Assigned task: Look for the word "each". Copy every line of the listing where it occurs.

Source data:
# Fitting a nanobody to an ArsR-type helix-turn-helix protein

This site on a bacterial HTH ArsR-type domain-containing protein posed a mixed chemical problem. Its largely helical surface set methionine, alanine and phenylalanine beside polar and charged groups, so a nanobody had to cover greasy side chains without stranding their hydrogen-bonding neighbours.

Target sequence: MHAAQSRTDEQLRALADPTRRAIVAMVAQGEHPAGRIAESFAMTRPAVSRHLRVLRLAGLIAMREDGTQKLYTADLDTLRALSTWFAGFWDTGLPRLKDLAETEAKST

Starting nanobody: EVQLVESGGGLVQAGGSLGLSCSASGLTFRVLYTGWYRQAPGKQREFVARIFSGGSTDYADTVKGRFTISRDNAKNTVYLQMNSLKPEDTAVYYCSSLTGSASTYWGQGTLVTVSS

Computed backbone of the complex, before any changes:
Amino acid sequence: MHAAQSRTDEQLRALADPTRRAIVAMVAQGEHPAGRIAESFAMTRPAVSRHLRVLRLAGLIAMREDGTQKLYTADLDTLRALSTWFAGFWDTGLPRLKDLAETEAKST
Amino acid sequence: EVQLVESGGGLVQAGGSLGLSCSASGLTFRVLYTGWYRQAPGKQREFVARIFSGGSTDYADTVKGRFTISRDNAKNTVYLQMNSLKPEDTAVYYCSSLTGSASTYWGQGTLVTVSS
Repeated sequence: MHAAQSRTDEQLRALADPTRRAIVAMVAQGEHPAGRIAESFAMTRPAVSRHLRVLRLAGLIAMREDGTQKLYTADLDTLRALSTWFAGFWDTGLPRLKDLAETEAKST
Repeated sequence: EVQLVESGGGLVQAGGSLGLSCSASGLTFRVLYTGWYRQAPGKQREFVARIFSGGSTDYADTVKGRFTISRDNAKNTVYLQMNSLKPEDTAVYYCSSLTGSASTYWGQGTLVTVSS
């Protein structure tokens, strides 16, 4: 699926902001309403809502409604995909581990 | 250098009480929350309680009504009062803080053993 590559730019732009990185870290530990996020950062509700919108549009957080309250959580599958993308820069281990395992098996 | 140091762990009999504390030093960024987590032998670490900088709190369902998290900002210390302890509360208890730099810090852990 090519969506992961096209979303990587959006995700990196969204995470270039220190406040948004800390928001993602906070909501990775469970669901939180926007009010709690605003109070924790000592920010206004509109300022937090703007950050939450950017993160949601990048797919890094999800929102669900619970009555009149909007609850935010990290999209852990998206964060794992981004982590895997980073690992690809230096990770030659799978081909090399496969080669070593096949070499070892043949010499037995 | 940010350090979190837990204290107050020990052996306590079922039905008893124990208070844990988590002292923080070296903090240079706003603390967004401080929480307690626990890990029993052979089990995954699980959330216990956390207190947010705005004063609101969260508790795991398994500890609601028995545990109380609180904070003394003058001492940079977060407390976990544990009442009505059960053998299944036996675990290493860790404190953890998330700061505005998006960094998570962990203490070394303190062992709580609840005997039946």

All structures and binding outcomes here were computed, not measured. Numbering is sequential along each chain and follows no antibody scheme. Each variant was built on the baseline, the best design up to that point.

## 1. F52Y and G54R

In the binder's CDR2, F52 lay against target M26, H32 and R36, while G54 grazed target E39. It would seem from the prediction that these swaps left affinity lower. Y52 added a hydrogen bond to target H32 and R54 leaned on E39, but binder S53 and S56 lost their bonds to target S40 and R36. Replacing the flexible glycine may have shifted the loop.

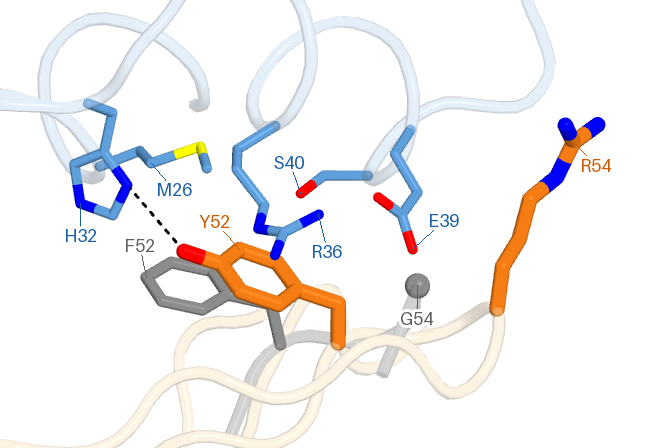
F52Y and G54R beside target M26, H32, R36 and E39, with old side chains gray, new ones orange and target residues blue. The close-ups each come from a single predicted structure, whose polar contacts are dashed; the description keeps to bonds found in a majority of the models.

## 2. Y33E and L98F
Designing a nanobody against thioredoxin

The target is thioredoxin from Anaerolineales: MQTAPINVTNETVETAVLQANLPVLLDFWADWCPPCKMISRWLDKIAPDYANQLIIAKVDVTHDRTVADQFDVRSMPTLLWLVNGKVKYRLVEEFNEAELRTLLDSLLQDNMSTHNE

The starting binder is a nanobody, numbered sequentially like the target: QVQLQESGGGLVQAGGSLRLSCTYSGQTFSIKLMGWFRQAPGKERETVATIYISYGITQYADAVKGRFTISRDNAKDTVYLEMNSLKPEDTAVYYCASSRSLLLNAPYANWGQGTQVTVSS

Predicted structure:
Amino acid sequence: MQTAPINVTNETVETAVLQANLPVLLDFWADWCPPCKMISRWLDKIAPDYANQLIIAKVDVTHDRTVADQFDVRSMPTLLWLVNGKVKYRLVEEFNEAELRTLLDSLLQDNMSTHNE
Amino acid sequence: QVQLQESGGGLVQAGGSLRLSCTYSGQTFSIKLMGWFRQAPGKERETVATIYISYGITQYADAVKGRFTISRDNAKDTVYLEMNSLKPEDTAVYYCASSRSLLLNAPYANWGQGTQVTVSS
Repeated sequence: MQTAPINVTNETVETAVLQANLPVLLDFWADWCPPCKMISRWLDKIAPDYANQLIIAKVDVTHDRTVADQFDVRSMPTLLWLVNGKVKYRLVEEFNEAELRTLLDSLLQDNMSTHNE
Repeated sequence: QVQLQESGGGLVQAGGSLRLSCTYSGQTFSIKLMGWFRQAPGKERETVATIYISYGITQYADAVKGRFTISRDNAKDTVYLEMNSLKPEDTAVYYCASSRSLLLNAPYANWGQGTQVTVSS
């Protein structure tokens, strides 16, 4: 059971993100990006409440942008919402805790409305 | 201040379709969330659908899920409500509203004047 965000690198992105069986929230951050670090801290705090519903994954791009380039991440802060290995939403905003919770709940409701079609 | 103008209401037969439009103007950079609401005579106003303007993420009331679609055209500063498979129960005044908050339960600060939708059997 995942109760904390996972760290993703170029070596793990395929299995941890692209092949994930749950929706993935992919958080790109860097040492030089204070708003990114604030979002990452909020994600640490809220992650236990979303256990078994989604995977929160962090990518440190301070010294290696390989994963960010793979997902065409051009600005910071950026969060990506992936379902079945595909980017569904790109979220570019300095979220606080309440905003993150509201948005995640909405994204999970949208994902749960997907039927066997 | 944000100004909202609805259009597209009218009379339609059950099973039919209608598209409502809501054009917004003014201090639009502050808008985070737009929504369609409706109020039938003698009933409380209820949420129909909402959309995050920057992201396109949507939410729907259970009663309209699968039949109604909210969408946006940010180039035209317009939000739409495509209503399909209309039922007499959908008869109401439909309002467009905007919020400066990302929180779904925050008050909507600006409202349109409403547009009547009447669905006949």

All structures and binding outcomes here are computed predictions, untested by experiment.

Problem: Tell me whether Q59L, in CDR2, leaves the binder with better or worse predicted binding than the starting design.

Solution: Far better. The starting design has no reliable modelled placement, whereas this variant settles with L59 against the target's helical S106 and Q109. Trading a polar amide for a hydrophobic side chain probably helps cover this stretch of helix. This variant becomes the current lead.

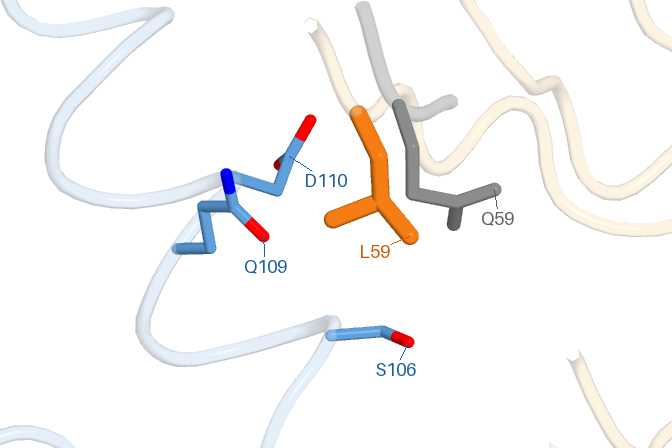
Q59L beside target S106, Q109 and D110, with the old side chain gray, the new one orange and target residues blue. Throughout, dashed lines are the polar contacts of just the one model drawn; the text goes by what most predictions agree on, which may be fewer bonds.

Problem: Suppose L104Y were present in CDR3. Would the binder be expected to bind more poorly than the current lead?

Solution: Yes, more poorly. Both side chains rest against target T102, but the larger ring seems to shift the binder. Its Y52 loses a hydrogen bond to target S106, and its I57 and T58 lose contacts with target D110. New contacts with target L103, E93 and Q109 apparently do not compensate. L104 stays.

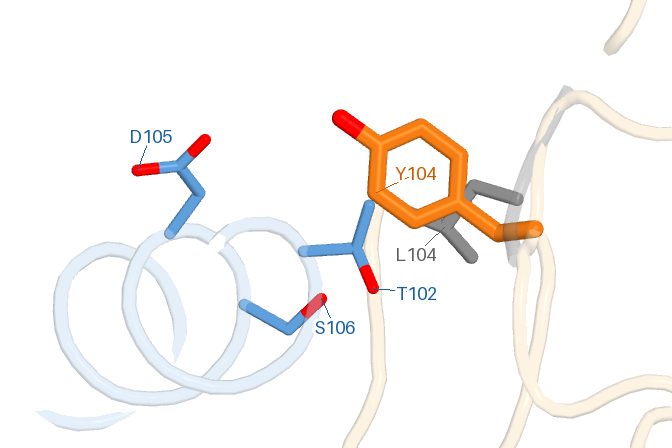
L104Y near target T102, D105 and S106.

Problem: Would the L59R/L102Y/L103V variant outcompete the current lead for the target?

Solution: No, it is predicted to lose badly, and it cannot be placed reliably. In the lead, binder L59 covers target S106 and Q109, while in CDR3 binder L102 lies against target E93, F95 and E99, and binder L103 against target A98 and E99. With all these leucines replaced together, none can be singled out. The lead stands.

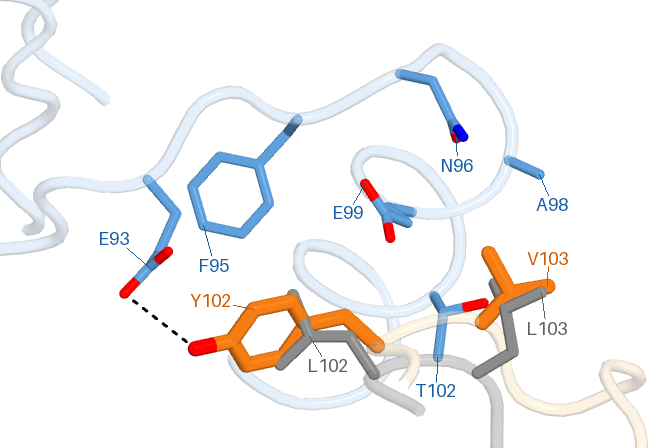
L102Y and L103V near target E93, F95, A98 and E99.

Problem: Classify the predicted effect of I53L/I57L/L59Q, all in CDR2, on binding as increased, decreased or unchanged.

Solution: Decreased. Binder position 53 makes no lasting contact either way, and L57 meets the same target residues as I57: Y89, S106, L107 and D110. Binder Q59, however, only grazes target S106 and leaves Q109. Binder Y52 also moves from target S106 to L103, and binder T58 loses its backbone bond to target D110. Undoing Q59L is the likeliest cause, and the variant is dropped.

Task output:
All structures and binding outcomes here were computed, not measured. Numbering is sequential along each chain and follows no antibody scheme. Each variant was built on the baseline, the best design up to that point.
F52Y and G54R beside target M26, H32, R36 and E39, with old side chains gray, new ones orange and target residues blue. The close-ups each come from a single predicted structure, whose polar contacts are dashed; the description keeps to bonds found in a majority of the models.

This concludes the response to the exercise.